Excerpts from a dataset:

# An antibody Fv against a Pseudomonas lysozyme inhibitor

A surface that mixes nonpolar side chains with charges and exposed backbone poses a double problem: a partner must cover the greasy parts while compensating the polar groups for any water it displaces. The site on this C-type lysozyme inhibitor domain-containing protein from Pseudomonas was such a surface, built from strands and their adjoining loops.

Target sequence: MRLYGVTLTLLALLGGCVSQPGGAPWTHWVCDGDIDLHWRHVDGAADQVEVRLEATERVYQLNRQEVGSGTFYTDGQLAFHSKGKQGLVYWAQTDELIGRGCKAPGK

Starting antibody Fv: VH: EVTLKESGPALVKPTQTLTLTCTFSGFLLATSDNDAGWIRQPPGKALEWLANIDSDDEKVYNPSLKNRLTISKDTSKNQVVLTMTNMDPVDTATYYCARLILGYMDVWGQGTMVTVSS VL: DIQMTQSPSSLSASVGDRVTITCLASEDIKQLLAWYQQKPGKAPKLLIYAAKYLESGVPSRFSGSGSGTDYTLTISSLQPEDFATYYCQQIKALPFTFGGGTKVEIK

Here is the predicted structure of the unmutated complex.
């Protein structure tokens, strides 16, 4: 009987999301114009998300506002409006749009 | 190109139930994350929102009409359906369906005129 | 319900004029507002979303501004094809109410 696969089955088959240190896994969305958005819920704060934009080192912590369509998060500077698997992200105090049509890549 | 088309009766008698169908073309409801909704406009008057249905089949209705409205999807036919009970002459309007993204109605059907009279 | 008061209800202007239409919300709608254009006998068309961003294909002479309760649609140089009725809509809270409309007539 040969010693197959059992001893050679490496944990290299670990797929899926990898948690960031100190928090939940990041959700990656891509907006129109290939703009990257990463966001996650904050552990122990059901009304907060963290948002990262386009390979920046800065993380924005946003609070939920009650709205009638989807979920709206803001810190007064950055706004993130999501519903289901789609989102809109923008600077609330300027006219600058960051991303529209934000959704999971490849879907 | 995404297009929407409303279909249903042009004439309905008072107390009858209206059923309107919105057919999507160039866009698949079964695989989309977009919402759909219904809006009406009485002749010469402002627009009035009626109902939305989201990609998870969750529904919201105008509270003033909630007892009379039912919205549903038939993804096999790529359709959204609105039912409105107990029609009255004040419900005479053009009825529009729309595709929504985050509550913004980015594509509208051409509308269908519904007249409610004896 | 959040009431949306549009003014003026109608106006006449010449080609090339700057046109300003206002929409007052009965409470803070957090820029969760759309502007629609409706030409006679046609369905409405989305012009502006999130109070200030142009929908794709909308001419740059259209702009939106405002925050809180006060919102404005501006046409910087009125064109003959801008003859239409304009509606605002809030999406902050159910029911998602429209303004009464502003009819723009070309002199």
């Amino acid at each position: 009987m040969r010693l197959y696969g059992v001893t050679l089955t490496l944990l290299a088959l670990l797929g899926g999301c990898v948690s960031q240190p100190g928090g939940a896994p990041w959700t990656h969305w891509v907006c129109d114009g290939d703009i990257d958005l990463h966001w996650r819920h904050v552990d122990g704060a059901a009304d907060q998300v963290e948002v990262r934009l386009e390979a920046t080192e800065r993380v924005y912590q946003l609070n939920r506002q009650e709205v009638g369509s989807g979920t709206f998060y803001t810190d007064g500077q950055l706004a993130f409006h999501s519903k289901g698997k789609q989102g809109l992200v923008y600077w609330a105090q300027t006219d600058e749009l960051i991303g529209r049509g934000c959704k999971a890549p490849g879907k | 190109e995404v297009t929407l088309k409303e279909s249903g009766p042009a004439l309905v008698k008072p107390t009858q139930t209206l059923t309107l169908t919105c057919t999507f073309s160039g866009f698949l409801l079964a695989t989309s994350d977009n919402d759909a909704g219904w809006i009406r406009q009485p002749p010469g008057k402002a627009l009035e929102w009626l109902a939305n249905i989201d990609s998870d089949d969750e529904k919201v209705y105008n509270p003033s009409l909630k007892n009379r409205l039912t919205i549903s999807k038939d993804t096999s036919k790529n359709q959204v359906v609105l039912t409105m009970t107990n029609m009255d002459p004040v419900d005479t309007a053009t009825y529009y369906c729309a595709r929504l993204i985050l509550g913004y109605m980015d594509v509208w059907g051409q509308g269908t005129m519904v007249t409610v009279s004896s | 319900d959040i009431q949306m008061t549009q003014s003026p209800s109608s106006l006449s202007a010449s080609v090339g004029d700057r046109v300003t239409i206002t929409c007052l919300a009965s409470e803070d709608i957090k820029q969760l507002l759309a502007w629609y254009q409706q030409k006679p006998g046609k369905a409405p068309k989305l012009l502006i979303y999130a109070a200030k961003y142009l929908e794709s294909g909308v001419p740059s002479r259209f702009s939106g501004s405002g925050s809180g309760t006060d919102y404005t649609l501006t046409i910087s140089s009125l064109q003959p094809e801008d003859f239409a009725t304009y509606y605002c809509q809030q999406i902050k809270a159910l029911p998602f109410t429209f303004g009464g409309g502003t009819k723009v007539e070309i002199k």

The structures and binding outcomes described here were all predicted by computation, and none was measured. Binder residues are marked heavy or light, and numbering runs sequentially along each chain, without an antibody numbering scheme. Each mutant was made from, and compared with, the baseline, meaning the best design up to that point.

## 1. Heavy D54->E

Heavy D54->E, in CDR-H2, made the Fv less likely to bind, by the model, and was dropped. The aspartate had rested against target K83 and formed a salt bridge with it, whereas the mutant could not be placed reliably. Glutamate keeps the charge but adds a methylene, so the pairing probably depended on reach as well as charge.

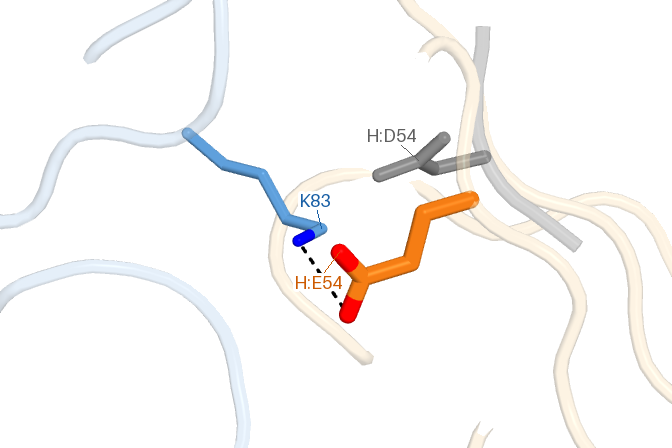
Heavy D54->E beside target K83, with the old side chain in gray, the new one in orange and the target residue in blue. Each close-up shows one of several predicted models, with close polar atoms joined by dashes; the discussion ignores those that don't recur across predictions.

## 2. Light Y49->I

HOW TO COMPLETE THIS TASK: Copy the records exactly as they appear, leaving every picture out.

SOLVED PROBLEM:
# An antibody Fv against a Pseudomonas lysozyme inhibitor

A surface that mixes nonpolar side chains with charges and exposed backbone poses a double problem: a partner must cover the greasy parts while compensating the polar groups for any water it displaces. The site on this C-type lysozyme inhibitor domain-containing protein from Pseudomonas was such a surface, built from strands and their adjoining loops.

Target sequence: MRLYGVTLTLLALLGGCVSQPGGAPWTHWVCDGDIDLHWRHVDGAADQVEVRLEATERVYQLNRQEVGSGTFYTDGQLAFHSKGKQGLVYWAQTDELIGRGCKAPGK

Starting antibody Fv: VH: EVTLKESGPALVKPTQTLTLTCTFSGFLLATSDNDAGWIRQPPGKALEWLANIDSDDEKVYNPSLKNRLTISKDTSKNQVVLTMTNMDPVDTATYYCARLILGYMDVWGQGTMVTVSS VL: DIQMTQSPSSLSASVGDRVTITCLASEDIKQLLAWYQQKPGKAPKLLIYAAKYLESGVPSRFSGSGSGTDYTLTISSLQPEDFATYYCQQIKALPFTFGGGTKVEIK

Here is the predicted structure of the unmutated complex.
């Protein structure tokens, strides 16, 4: 009987999301114009998300506002409006749009 | 190109139930994350929102009409359906369906005129 | 319900004029507002979303501004094809109410 696969089955088959240190896994969305958005819920704060934009080192912590369509998060500077698997992200105090049509890549 | 088309009766008698169908073309409801909704406009008057249905089949209705409205999807036919009970002459309007993204109605059907009279 | 008061209800202007239409919300709608254009006998068309961003294909002479309760649609140089009725809509809270409309007539 040969010693197959059992001893050679490496944990290299670990797929899926990898948690960031100190928090939940990041959700990656891509907006129109290939703009990257990463966001996650904050552990122990059901009304907060963290948002990262386009390979920046800065993380924005946003609070939920009650709205009638989807979920709206803001810190007064950055706004993130999501519903289901789609989102809109923008600077609330300027006219600058960051991303529209934000959704999971490849879907 | 995404297009929407409303279909249903042009004439309905008072107390009858209206059923309107919105057919999507160039866009698949079964695989989309977009919402759909219904809006009406009485002749010469402002627009009035009626109902939305989201990609998870969750529904919201105008509270003033909630007892009379039912919205549903038939993804096999790529359709959204609105039912409105107990029609009255004040419900005479053009009825529009729309595709929504985050509550913004980015594509509208051409509308269908519904007249409610004896 | 959040009431949306549009003014003026109608106006006449010449080609090339700057046109300003206002929409007052009965409470803070957090820029969760759309502007629609409706030409006679046609369905409405989305012009502006999130109070200030142009929908794709909308001419740059259209702009939106405002925050809180006060919102404005501006046409910087009125064109003959801008003859239409304009509606605002809030999406902050159910029911998602429209303004009464502003009819723009070309002199």
């Amino acid at each position: 009987m040969r010693l197959y696969g059992v001893t050679l089955t490496l944990l290299a088959l670990l797929g899926g999301c990898v948690s960031q240190p100190g928090g939940a896994p990041w959700t990656h969305w891509v907006c129109d114009g290939d703009i990257d958005l990463h966001w996650r819920h904050v552990d122990g704060a059901a009304d907060q998300v963290e948002v990262r934009l386009e390979a920046t080192e800065r993380v924005y912590q946003l609070n939920r506002q009650e709205v009638g369509s989807g979920t709206f998060y803001t810190d007064g500077q950055l706004a993130f409006h999501s519903k289901g698997k789609q989102g809109l992200v923008y600077w609330a105090q300027t006219d600058e749009l960051i991303g529209r049509g934000c959704k999971a890549p490849g879907k | 190109e995404v297009t929407l088309k409303e279909s249903g009766p042009a004439l309905v008698k008072p107390t009858q139930t209206l059923t309107l169908t919105c057919t999507f073309s160039g866009f698949l409801l079964a695989t989309s994350d977009n919402d759909a909704g219904w809006i009406r406009q009485p002749p010469g008057k402002a627009l009035e929102w009626l109902a939305n249905i989201d990609s998870d089949d969750e529904k919201v209705y105008n509270p003033s009409l909630k007892n009379r409205l039912t919205i549903s999807k038939d993804t096999s036919k790529n359709q959204v359906v609105l039912t409105m009970t107990n029609m009255d002459p004040v419900d005479t309007a053009t009825y529009y369906c729309a595709r929504l993204i985050l509550g913004y109605m980015d594509v509208w059907g051409q509308g269908t005129m519904v007249t409610v009279s004896s | 319900d959040i009431q949306m008061t549009q003014s003026p209800s109608s106006l006449s202007a010449s080609v090339g004029d700057r046109v300003t239409i206002t929409c007052l919300a009965s409470e803070d709608i957090k820029q969760l507002l759309a502007w629609y254009q409706q030409k006679p006998g046609k369905a409405p068309k989305l012009l502006i979303y999130a109070a200030k961003y142009l929908e794709s294909g909308v001419p740059s002479r259209f702009s939106g501004s405002g925050s809180g309760t006060d919102y404005t649609l501006t046409i910087s140089s009125l064109q003959p094809e801008d003859f239409a009725t304009y509606y605002c809509q809030q999406i902050k809270a159910l029911p998602f109410t429209f303004g009464g409309g502003t009819k723009v007539e070309i002199k």

The structures and binding outcomes described here were all predicted by computation, and none was measured. Binder residues are marked heavy or light, and numbering runs sequentially along each chain, without an antibody numbering scheme. Each mutant was made from, and compared with, the baseline, meaning the best design up to that point.

## 1. Heavy D54->E

Heavy D54->E, in CDR-H2, made the Fv less likely to bind, by the model, and was dropped. The aspartate had rested against target K83 and formed a salt bridge with it, whereas the mutant could not be placed reliably. Glutamate keeps the charge but adds a methylene, so the pairing probably depended on reach as well as charge.

Heavy D54->E beside target K83, with the old side chain in gray, the new one in orange and the target residue in blue. Each close-up shows one of several predicted models, with close polar atoms joined by dashes; the discussion ignores those that don't recur across predictions.

## 2. Light Y49->I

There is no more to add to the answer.